WOOING CHAFEE: Reports out of Rhode Island indicate that as head of the Democratic Governors Association, Gov. O’Malley has been trying to woo Gov. Lincoln Chafee, an independent and former Republican U.S. senator, to join the Democratic fold, blogs the Post’s John Wagner.
JOHNSON SENTENCE: Community activists in Prince George’s County agree with prosecutors that former County Exec Jack Johnson should get a long prison term, writes Daniel Leaderman for the Gazette.
MO CO OKS PETITION CHALLENGE: Montgomery legislators yesterday authorized the county to proceed with plans to challenge a petition that could lead to the repeal of a recently enacted law scaling back the collective bargaining rights of the county’s police union, blogs the Post’s Victor Zapana.
BERNSTEIN PRAISED: Speaking at a forum on witness intimidation, U.S. Rep.
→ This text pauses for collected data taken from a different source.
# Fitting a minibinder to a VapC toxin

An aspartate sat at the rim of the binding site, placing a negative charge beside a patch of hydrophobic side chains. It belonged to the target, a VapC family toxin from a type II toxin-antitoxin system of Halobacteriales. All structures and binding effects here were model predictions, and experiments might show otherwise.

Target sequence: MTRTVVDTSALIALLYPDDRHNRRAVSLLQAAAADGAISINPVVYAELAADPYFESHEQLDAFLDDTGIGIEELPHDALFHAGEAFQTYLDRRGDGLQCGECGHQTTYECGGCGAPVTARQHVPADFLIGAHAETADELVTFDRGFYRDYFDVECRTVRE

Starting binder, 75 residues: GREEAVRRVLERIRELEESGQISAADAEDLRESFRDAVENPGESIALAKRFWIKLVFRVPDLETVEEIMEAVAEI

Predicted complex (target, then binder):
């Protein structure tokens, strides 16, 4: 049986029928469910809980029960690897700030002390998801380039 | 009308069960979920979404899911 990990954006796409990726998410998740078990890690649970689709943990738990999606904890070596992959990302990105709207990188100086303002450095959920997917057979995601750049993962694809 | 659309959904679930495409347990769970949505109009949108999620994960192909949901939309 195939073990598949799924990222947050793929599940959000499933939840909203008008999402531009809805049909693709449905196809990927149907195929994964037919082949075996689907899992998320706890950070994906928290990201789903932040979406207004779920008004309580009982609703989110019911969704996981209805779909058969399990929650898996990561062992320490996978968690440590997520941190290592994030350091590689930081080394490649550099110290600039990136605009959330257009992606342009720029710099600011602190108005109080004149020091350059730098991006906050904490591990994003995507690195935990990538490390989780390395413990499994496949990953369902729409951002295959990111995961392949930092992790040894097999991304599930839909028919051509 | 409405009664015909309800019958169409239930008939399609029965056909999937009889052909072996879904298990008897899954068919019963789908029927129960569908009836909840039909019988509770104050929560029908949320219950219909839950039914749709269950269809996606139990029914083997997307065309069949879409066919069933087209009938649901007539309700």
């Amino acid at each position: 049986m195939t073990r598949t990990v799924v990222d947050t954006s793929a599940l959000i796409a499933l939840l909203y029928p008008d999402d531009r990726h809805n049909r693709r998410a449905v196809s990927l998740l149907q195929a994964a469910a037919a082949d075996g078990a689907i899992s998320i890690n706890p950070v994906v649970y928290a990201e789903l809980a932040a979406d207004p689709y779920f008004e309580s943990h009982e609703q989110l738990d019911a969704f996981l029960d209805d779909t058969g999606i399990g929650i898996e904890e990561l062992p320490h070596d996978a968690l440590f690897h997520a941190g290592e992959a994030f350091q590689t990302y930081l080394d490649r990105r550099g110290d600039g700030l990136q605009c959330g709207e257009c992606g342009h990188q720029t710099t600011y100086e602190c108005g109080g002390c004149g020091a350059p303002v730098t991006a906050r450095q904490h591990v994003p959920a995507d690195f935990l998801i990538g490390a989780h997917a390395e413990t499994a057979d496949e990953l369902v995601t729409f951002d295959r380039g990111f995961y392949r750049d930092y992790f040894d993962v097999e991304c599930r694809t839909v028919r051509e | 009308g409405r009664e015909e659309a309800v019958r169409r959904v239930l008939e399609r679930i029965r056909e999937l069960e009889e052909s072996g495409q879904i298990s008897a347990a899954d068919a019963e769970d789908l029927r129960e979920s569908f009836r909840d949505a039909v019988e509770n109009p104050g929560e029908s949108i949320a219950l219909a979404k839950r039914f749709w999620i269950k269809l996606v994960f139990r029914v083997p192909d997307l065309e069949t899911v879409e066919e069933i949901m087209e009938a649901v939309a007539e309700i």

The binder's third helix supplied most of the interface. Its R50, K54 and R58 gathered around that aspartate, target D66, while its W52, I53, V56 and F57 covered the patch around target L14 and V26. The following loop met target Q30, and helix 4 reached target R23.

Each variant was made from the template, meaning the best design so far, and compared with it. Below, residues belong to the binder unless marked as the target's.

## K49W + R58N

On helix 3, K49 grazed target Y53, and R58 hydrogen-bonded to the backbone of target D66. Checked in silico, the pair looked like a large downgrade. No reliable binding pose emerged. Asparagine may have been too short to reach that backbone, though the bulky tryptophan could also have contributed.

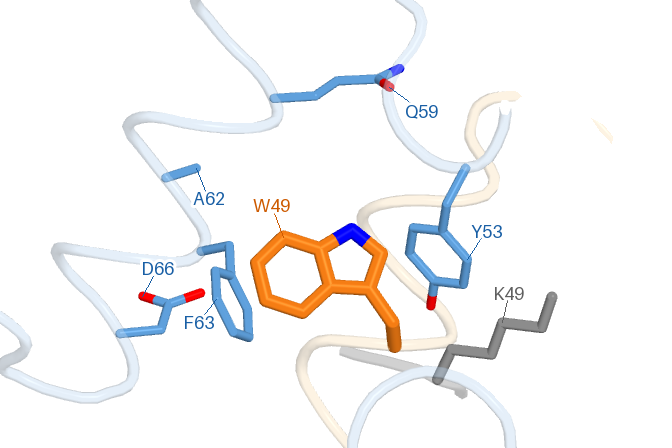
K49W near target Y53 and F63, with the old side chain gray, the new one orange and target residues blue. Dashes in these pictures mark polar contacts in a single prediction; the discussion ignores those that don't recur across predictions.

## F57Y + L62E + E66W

Elijah Cummings offered praise of new Baltimore State’s Attorney Gregg Bernstein and urged law enforcement leaders to be vigilant in protecting witnesses and victims of crime, blogs Justin Fenton for the Sun.
JONES’S FUTURE: Eric Hartley of the Annapolis Capital profiles Anne Arundel County Councilman Daryl Jones, surrounded by friends and supporters as he is sentenced to jail for failing to file taxes for five years.
The Sun editorial board is urging Jones, who is heading to jail for five months for failing to file taxes, to resign his seat.
FREDERICK ILLEGAL IMMIGRANTS: Members of the Frederick County Human Relations Commission say they want to make sure racial profiling does not become an issue as county commissioners make tentative plans to deter illegal immigration, Cara Anthony reports for the Frederick News-Post.
HOLIDAYS LOST: Bethany Rodgers of the News-Post reports that Frederick County employees lost three of their 13 holidays but picked up a vacation day after commissioners passed an array of changes yesterday to their personnel rules.
OUTSOURCING: Frederick County will venture into the market for auditors, commissioners decided yesterday as they move ahead with their look at outsourcing government services, Bethany Rodgers writes for the News-Post.
BIZ PAC: An angry Elkton businessman has formed a PAC to take action against what he sees as a growing anti-business environment in Cecil County, Cheryl Mattix reports for the Cecil Whig.